*ASSIGNMENT:*
Restate every line below word for word, but drop each picture.

*DATA LISTING:*

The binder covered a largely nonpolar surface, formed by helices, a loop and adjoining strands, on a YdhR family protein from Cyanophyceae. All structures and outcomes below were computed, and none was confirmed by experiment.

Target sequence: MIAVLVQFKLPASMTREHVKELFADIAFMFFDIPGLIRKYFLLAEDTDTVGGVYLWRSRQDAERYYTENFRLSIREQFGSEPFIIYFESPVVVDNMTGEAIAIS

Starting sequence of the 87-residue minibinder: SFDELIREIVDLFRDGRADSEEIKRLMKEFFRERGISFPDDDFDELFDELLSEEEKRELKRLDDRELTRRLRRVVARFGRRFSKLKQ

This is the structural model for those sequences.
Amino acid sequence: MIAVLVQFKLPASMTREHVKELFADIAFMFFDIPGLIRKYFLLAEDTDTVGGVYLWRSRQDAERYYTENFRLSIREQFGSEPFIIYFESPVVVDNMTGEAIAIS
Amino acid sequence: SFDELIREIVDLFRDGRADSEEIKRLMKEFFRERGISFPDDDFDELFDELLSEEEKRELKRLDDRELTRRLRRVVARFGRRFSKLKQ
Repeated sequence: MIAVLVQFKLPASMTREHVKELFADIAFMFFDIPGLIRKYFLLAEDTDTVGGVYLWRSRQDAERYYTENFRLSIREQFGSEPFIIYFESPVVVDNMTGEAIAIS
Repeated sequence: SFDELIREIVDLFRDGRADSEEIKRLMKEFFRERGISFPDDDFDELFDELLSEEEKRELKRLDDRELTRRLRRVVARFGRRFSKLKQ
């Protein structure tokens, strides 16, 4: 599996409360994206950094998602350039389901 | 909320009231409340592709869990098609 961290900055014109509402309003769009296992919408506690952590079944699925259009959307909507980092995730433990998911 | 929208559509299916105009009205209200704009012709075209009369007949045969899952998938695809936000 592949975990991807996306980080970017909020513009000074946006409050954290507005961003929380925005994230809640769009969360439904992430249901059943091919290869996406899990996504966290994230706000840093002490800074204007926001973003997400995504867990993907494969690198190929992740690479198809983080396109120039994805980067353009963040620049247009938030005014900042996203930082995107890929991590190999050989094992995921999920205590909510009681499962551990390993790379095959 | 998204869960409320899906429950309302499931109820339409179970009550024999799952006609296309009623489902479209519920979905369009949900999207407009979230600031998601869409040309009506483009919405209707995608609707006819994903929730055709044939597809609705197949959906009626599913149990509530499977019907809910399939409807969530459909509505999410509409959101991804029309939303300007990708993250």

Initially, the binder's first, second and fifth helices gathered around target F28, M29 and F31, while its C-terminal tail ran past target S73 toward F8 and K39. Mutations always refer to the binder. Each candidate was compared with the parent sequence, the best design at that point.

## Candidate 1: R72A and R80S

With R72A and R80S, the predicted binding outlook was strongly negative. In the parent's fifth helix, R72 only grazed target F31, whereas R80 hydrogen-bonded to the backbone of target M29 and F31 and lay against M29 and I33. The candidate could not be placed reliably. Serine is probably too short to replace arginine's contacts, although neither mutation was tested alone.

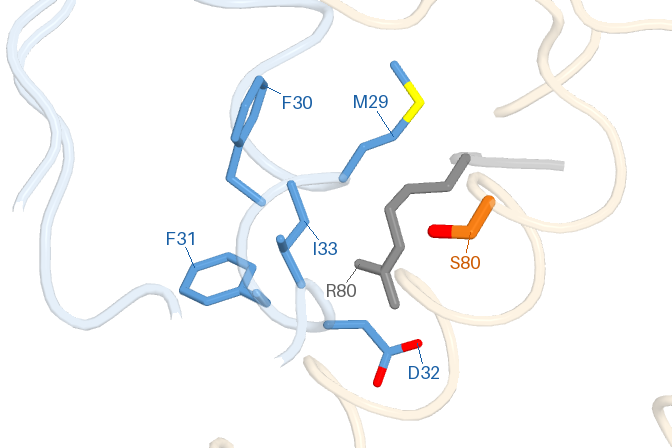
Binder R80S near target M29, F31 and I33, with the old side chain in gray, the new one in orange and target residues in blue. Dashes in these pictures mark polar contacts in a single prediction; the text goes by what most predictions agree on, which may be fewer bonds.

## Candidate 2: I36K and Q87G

*WRITTEN SOLUTION:*
The binder covered a largely nonpolar surface, formed by helices, a loop and adjoining strands, on a YdhR family protein from Cyanophyceae. All structures and outcomes below were computed, and none was confirmed by experiment.

Target sequence: MIAVLVQFKLPASMTREHVKELFADIAFMFFDIPGLIRKYFLLAEDTDTVGGVYLWRSRQDAERYYTENFRLSIREQFGSEPFIIYFESPVVVDNMTGEAIAIS

Starting sequence of the 87-residue minibinder: SFDELIREIVDLFRDGRADSEEIKRLMKEFFRERGISFPDDDFDELFDELLSEEEKRELKRLDDRELTRRLRRVVARFGRRFSKLKQ

This is the structural model for those sequences.
Amino acid sequence: MIAVLVQFKLPASMTREHVKELFADIAFMFFDIPGLIRKYFLLAEDTDTVGGVYLWRSRQDAERYYTENFRLSIREQFGSEPFIIYFESPVVVDNMTGEAIAIS
Amino acid sequence: SFDELIREIVDLFRDGRADSEEIKRLMKEFFRERGISFPDDDFDELFDELLSEEEKRELKRLDDRELTRRLRRVVARFGRRFSKLKQ
Repeated sequence: MIAVLVQFKLPASMTREHVKELFADIAFMFFDIPGLIRKYFLLAEDTDTVGGVYLWRSRQDAERYYTENFRLSIREQFGSEPFIIYFESPVVVDNMTGEAIAIS
Repeated sequence: SFDELIREIVDLFRDGRADSEEIKRLMKEFFRERGISFPDDDFDELFDELLSEEEKRELKRLDDRELTRRLRRVVARFGRRFSKLKQ
């Protein structure tokens, strides 16, 4: 599996409360994206950094998602350039389901 | 909320009231409340592709869990098609 961290900055014109509402309003769009296992919408506690952590079944699925259009959307909507980092995730433990998911 | 929208559509299916105009009205209200704009012709075209009369007949045969899952998938695809936000 592949975990991807996306980080970017909020513009000074946006409050954290507005961003929380925005994230809640769009969360439904992430249901059943091919290869996406899990996504966290994230706000840093002490800074204007926001973003997400995504867990993907494969690198190929992740690479198809983080396109120039994805980067353009963040620049247009938030005014900042996203930082995107890929991590190999050989094992995921999920205590909510009681499962551990390993790379095959 | 998204869960409320899906429950309302499931109820339409179970009550024999799952006609296309009623489902479209519920979905369009949900999207407009979230600031998601869409040309009506483009919405209707995608609707006819994903929730055709044939597809609705197949959906009626599913149990509530499977019907809910399939409807969530459909509505999410509409959101991804029309939303300007990708993250």

Initially, the binder's first, second and fifth helices gathered around target F28, M29 and F31, while its C-terminal tail ran past target S73 toward F8 and K39. Mutations always refer to the binder. Each candidate was compared with the parent sequence, the best design at that point.

## Candidate 1: R72A and R80S

With R72A and R80S, the predicted binding outlook was strongly negative. In the parent's fifth helix, R72 only grazed target F31, whereas R80 hydrogen-bonded to the backbone of target M29 and F31 and lay against M29 and I33. The candidate could not be placed reliably. Serine is probably too short to replace arginine's contacts, although neither mutation was tested alone.

Binder R80S near target M29, F31 and I33, with the old side chain in gray, the new one in orange and target residues in blue. Dashes in these pictures mark polar contacts in a single prediction; the text goes by what most predictions agree on, which may be fewer bonds.

## Candidate 2: I36K and Q87G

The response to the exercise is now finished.